Strikingly, a provocative hypothesis has recently emerged: RNAs, here again in particular miRNAs, may be less abundant in EVs than initially assumed. Instead, miRNAs appear as stable extracellular RNAs in non-vesicular fractions [15, 16]. Based on an absolute quantification of EV-associated RNAs evidence emerges that only a few to very few molecules can be detected per vesicle [17, 18]. This refers in particular to the miRNAs, but also to all the other RNA species associated with EVs [19]. Moreover, it makes no difference whether these are endogenous RNAs or derived from reporter constructs overexpressed in the cell of origin [20]. The rationale for this change in the paradigm is due to improved purification methods, which clearly show that a direct correlation between the EV purification method and RNA yield can be observed [21] suggesting that previous results are rather related to EV-associated RNAs than to RNAs packaged into EVs. Whereas differential ultracentrifugation used to be the method of choice in early years of EV research, combinations of several methods such as differential ultracentrifugation and size exclusion chromatography and/or density gradient centrifugation are currently being favoured [14]. This at least partially counteracts the co-purification of exRNAs, RNA binding protein (RNP) complexes and EVs, which results in lower RNA yield, since contaminating RNAs are no longer purified. In this context it is worth noting that in studies in which EVs were purified with high stringency, no RNA binding proteins (RBPs) could be identified (at least not those reported to be reported to be involved in RNA export into EVs) [8, 9]. Considering the dogma "RNA is never naked", the question now arises about how the RNAs are present in the vesicles. Is it sufficient that the vesicle itself protects RNA, and if so, how is the RNA exported from the cell into the EVs without RNA-binding proteins? Are the RNA binding proteins stripped off first? Although several mechanisms have already been linked to a selective release of RNAs, including sequence motifs and association with RBPs, the proposed mechanisms appear to be specific only to a well-defined subpopulation of RNAs rather than representing a general pathway [22, 23].
Concluding remarks
What does this mean for us? Do we need to rethink now about the enrichment and function of (mi)RNAs in EVs, which may not play a major role in EV biology?

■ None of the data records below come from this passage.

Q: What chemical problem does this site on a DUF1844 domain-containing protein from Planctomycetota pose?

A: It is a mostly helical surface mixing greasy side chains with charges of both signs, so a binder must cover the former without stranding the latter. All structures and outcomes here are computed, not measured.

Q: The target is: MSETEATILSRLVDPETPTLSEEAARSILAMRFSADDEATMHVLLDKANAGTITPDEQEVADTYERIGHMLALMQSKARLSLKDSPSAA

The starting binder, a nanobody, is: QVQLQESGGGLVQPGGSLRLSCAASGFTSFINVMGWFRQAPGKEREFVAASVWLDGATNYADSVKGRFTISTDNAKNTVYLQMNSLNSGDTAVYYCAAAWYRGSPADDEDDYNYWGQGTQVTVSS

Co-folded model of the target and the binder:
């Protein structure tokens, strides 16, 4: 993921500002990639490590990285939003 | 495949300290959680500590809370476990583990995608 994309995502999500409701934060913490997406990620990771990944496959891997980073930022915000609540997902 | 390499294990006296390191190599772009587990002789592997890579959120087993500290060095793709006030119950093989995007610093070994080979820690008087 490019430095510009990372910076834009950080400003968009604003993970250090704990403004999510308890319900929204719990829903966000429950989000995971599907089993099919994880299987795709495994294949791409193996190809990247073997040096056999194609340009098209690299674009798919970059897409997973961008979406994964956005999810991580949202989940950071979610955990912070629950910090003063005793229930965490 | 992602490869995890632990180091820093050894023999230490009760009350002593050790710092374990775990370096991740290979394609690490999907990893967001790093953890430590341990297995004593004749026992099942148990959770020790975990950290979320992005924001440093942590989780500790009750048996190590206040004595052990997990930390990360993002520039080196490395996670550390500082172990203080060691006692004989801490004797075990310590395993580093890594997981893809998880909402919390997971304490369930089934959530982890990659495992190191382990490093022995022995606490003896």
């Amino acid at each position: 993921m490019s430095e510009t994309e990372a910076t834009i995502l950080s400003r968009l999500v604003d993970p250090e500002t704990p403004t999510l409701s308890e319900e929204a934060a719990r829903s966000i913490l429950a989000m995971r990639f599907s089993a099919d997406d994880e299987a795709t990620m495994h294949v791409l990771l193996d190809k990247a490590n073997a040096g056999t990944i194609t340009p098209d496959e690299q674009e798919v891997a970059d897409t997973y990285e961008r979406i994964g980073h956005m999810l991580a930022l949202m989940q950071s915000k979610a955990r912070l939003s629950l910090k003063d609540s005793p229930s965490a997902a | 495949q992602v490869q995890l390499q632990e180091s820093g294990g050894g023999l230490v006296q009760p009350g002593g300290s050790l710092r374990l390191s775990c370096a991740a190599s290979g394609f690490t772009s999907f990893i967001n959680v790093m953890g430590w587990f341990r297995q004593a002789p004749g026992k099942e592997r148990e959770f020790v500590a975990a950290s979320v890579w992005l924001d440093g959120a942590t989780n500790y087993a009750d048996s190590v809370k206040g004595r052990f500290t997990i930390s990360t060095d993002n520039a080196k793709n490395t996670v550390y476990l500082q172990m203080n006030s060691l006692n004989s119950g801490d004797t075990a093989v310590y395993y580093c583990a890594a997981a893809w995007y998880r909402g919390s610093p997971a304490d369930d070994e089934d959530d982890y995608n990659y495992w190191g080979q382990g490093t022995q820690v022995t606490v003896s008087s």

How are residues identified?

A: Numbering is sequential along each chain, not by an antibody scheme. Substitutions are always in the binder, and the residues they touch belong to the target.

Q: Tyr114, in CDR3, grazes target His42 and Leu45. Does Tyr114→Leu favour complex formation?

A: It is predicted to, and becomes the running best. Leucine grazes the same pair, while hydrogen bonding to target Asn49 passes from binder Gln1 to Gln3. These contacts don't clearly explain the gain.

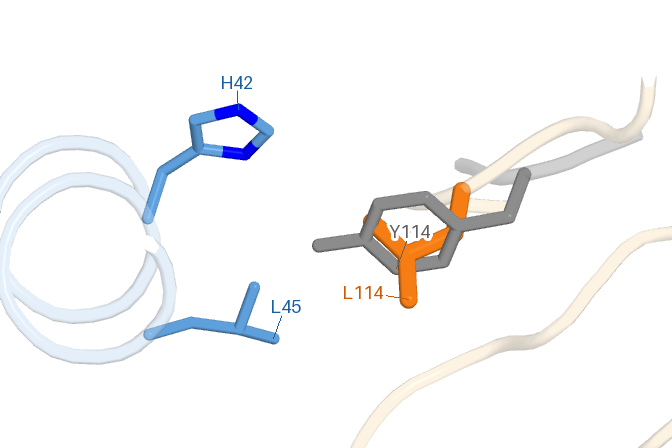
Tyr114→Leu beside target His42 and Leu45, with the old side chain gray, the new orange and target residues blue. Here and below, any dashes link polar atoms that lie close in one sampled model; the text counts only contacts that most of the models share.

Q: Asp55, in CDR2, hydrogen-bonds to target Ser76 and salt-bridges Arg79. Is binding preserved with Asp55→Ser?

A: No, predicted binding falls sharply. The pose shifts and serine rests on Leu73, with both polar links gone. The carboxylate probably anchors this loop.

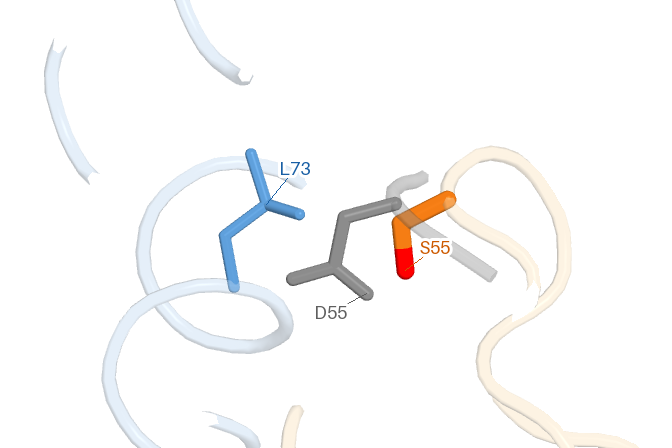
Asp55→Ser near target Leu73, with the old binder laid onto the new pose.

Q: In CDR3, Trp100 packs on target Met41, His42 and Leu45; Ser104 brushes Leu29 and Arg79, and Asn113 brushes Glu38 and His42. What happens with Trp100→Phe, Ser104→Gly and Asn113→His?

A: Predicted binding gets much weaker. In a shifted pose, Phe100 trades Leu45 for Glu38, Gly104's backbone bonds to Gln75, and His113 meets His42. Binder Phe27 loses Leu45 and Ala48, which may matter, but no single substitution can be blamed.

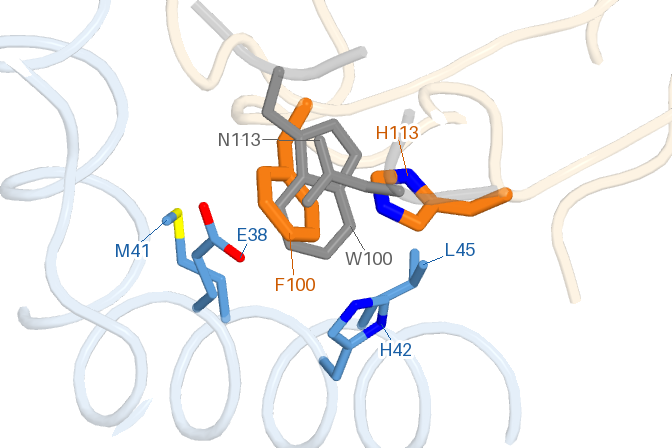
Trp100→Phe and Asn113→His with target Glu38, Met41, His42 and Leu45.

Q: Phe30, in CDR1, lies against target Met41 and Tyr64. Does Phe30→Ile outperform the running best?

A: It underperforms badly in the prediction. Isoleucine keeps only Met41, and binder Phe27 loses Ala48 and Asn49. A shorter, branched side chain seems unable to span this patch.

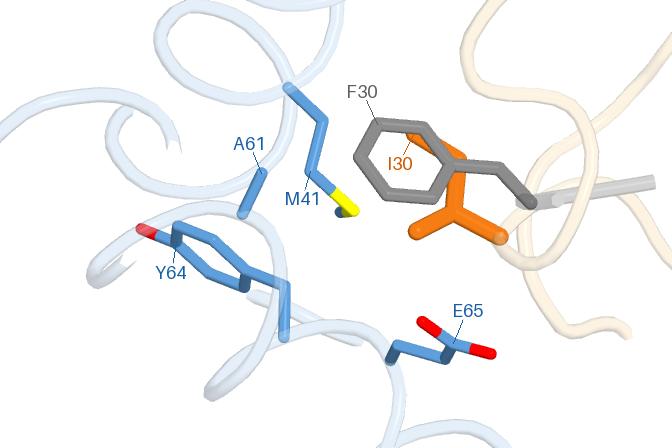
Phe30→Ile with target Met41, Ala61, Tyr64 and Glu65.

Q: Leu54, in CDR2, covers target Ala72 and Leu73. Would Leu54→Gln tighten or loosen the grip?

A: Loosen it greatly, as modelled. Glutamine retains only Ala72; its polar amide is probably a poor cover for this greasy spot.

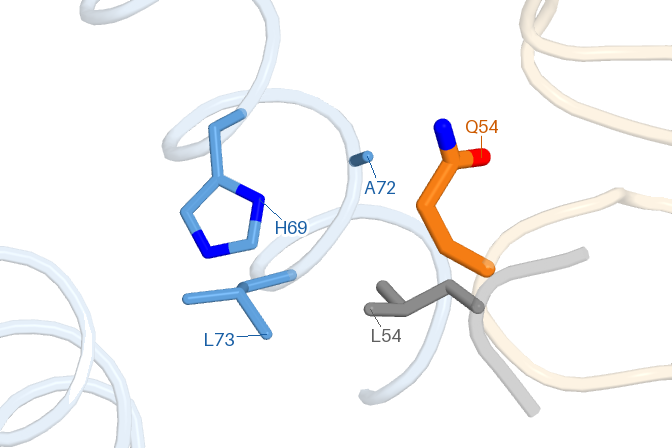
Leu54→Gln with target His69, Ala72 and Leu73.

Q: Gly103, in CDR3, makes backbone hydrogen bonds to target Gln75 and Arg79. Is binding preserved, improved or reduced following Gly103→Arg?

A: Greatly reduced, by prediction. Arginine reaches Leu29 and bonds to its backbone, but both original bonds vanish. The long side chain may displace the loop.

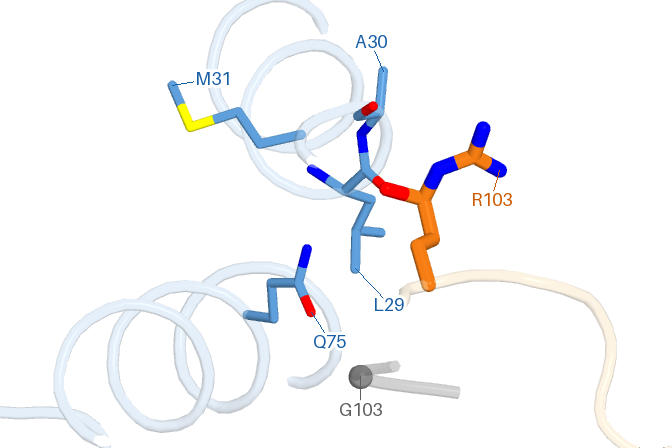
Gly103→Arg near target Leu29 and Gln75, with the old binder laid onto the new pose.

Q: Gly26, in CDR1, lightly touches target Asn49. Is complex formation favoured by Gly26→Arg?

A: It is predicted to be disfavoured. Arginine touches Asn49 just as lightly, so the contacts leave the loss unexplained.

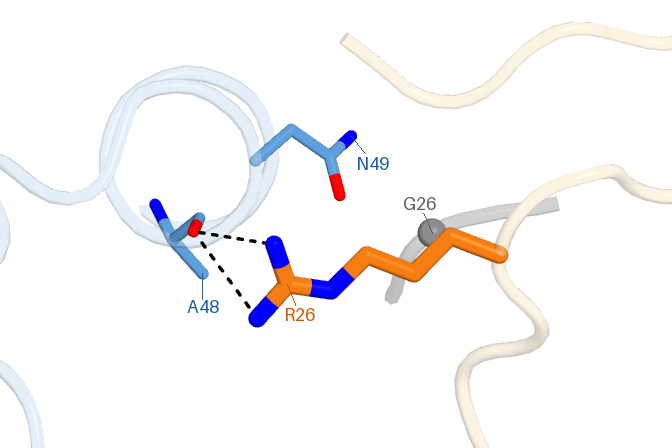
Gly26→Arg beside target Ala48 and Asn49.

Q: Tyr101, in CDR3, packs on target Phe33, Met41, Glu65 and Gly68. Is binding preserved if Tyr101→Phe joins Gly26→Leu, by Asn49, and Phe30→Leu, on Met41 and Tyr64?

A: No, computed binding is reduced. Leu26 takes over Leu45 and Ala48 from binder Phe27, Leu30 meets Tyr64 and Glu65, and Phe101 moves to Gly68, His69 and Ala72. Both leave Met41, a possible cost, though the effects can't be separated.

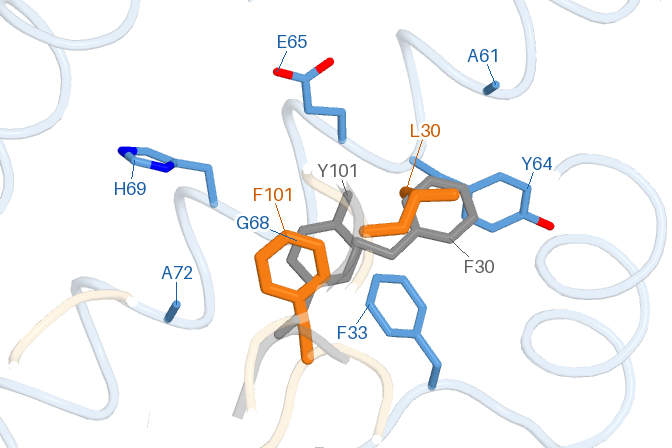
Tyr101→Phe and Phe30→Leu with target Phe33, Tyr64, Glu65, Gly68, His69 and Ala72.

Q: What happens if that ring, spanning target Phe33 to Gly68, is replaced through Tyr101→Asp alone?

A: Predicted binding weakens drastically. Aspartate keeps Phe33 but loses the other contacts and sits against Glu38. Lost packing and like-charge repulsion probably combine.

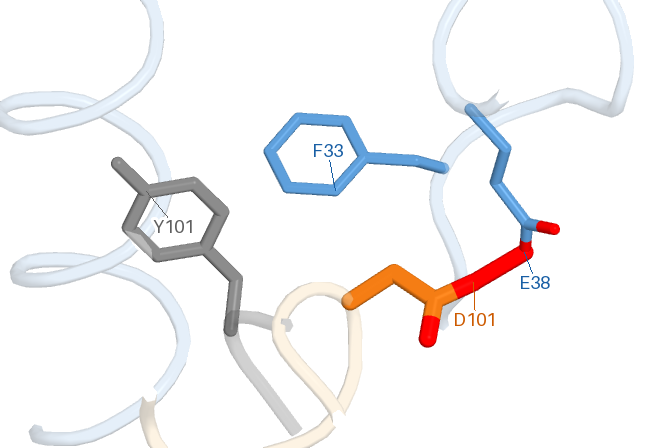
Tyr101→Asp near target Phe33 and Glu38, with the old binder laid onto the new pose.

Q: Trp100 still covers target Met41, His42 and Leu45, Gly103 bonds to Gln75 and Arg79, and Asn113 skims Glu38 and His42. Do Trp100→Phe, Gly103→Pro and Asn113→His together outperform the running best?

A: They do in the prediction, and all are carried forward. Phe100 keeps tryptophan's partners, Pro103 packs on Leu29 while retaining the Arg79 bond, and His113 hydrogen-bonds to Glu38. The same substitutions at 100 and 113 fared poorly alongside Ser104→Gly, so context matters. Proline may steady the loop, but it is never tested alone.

Nevertheless, we should keep an open mind when studying extracellular RNAs. Especially for miRNA, which, even if they are not enriched in EVs, remain important and valuable established extracellular RNAs that play an important role in biomarker development. From our point of view, the ongoing evolution of sophisticated and state-of-the-art technologies for isolation and analysis by the EV community are mandatory to unravel all the upcoming questions. It might become true that RNAs INSIDE vesicles have been overestimated, but this fact does not exclude that RNA can still be associated WITH and/or ON vesicles, preserving a functional role. As an example, the idea of a corona enveloping EVs [24] seems very interesting in our opinion (Figure 1).